Energia, areia e ilusões: quando a Europa projetou o futuro como se a história tivesse acabado

Projetos energéticos inovadores revelam eficiência técnica, mas também expõem uma fragilidade estratégica num mundo cada vez menos previsível.

Recentemente, uma reportagem da DW mostrou uma pequena cidade no norte da Finlândia que encontrou uma solução engenhosa para um velho problema da energia renovável: o excesso de produção. O calor gerado por turbinas eólicas e painéis solares é armazenado em grandes silos de areia feita a partir de pedra-sabão. Essa “usina de areia” aquece a água que, por sua vez, abastece o sistema de aquecimento dos prédios da cidade.

Do ponto de vista técnico, o projeto é quase impecável. Do ponto de vista estratégico, ele levanta uma pergunta desconfortável: em que tipo de mundo essa solução foi pensada para existir?

A genialidade técnica

A ideia resolve um dos principais gargalos das energias renováveis: a intermitência. Quando há vento ou sol em excesso, a energia não se perde. Ela vira calor, fica armazenada e é usada quando a cidade precisa.

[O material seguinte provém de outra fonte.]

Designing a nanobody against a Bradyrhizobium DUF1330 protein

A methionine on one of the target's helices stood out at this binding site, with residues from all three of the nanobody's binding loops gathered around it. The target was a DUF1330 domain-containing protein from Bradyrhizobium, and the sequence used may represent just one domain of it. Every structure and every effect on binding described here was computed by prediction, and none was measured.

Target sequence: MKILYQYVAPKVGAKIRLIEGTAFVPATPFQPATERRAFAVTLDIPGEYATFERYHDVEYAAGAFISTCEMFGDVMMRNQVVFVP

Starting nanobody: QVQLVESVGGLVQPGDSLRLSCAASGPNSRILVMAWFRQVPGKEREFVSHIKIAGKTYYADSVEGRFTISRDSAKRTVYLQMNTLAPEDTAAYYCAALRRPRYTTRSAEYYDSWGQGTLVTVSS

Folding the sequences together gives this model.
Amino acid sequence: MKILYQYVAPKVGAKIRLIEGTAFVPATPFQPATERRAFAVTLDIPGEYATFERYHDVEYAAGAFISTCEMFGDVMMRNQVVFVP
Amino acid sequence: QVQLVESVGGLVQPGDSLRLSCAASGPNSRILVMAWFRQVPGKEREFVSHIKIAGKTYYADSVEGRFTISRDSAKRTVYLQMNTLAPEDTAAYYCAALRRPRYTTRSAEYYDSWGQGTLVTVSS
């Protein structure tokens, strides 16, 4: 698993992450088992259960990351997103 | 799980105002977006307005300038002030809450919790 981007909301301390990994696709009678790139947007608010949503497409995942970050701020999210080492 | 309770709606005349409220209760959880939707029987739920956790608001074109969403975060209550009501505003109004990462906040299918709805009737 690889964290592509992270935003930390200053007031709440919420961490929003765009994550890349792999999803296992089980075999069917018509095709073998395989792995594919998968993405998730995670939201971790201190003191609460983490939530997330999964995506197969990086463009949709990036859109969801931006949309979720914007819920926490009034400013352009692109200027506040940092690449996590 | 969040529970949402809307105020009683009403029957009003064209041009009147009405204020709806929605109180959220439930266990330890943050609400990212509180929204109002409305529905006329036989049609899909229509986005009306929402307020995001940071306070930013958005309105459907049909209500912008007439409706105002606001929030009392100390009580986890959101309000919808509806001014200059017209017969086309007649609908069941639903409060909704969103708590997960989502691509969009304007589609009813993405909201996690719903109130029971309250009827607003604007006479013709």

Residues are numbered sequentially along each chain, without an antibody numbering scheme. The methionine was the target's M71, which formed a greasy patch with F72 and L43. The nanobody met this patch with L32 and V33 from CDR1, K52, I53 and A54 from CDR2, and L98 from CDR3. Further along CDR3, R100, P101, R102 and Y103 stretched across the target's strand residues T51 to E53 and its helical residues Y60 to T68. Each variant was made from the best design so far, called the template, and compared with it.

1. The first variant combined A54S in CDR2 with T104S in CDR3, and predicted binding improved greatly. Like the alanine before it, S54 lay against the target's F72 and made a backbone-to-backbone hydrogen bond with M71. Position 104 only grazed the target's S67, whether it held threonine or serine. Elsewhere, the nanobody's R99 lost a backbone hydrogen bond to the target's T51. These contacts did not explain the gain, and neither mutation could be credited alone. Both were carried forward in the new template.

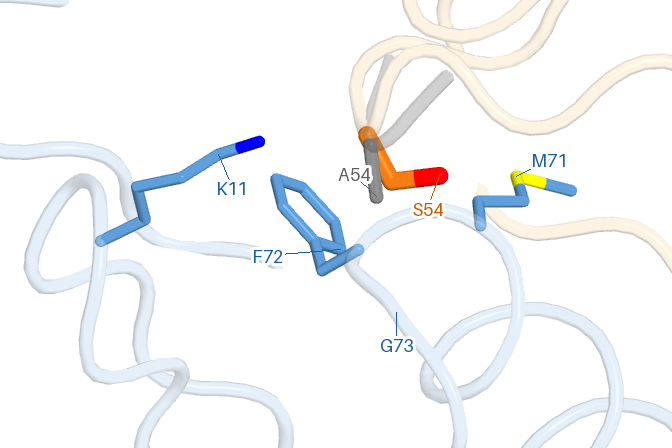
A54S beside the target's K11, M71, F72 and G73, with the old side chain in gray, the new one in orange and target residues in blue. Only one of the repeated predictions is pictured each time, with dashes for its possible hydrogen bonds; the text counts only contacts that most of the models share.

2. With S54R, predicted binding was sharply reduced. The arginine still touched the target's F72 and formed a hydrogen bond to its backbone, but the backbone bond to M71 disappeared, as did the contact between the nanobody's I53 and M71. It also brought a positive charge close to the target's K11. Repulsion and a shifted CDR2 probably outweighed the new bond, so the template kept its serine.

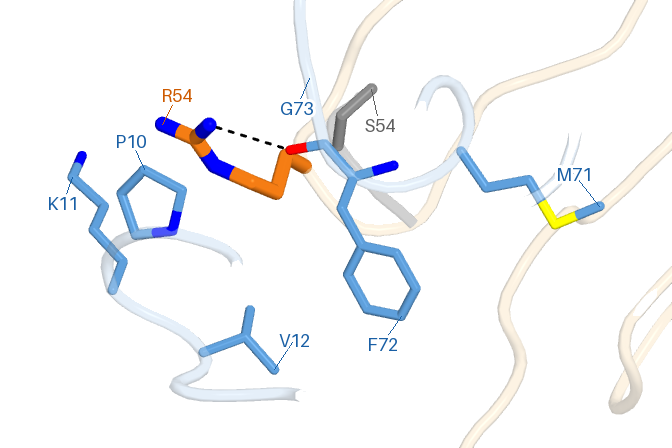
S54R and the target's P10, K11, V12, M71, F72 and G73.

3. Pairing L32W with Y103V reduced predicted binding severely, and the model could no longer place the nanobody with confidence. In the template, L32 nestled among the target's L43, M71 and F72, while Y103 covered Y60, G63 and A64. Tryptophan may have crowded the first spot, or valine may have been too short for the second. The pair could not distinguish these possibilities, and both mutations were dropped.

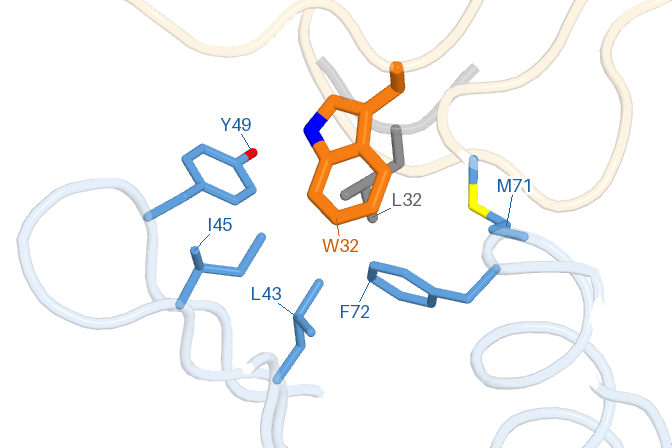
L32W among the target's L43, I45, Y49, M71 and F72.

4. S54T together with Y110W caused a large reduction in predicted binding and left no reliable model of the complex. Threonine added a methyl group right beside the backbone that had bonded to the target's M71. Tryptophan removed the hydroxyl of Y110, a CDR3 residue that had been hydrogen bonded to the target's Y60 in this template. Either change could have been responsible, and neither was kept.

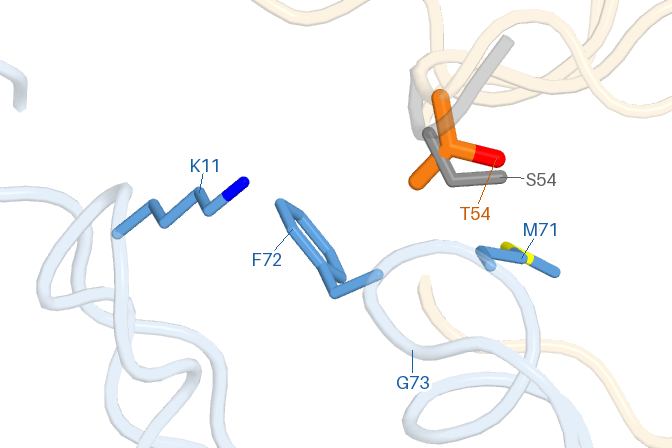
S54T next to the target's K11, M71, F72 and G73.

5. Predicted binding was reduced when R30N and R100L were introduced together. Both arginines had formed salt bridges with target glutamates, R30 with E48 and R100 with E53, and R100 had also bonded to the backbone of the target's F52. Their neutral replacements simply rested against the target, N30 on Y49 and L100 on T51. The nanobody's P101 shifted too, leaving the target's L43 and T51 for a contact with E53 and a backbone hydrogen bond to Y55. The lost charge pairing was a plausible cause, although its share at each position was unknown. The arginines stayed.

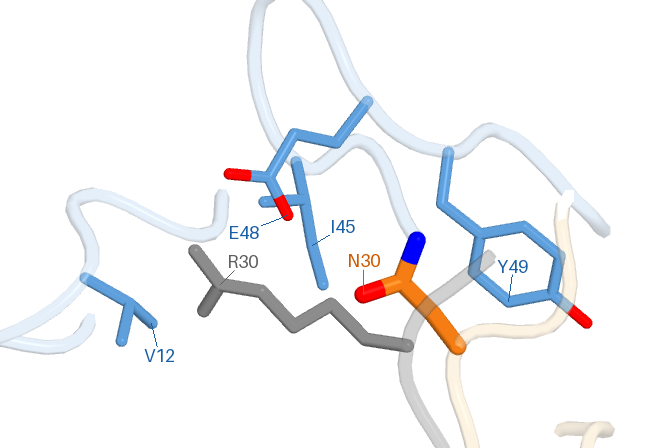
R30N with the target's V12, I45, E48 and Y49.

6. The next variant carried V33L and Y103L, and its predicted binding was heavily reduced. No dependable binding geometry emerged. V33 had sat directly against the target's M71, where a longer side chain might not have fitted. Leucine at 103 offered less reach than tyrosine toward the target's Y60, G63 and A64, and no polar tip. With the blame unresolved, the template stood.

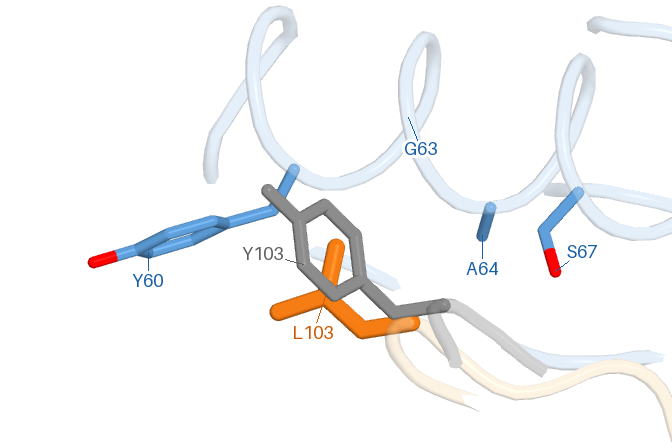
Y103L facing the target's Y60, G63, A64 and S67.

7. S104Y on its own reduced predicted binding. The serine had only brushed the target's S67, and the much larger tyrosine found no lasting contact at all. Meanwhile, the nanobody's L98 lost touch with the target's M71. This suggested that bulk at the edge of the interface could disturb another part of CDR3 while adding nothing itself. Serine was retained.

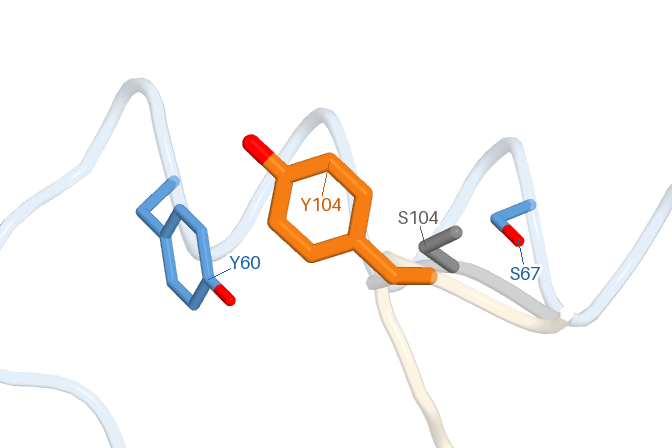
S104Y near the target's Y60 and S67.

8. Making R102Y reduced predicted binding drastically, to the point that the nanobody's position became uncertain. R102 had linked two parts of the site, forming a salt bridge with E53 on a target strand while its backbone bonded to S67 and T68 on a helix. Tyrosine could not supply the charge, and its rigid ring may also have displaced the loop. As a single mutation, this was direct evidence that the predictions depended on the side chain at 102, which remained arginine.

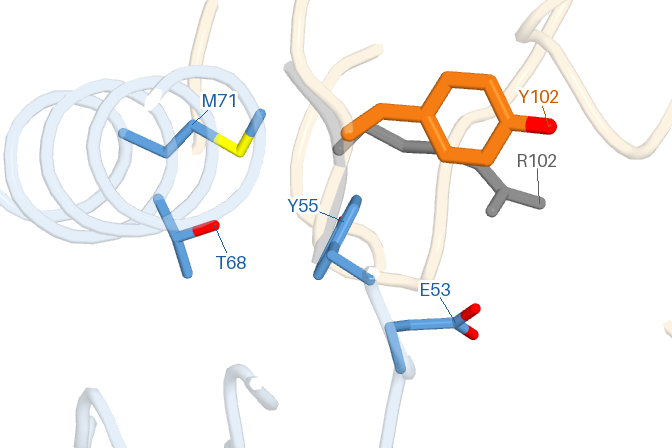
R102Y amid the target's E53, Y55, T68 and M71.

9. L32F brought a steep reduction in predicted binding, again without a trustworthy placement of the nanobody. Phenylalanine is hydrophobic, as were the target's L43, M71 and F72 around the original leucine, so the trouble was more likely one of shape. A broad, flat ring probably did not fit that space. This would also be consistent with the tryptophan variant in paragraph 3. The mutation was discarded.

É eficiente, relativamente barata, sustentável e elegante. Um exemplo clássico de engenharia europeia: racional, precisa e ambientalmente correta.

Mas engenharia não vive isolada. Ela depende de contexto político, social e geopolítico.

O pressuposto silencioso: estabilidade permanente

Projetos como esse partem de uma premissa implícita: o sistema nunca vai falhar de forma abrupta. Não haverá guerra, sabotagem, colapso energético, ataque cibernético ou ruptura prolongada.

Essa visão não surgiu por acaso. Ela é fruto direto da Europa do pós-Segunda Guerra Mundial, que decidiu reorganizar sua existência em torno de três pilares:

  • interdependência econômica,

  • instituições multilaterais,

  • e a crença de que grandes conflitos haviam ficado no passado.

Durante décadas, isso funcionou. A paz virou norma. A guerra, exceção distante.

O problema é que o mundo mudou — e rápido.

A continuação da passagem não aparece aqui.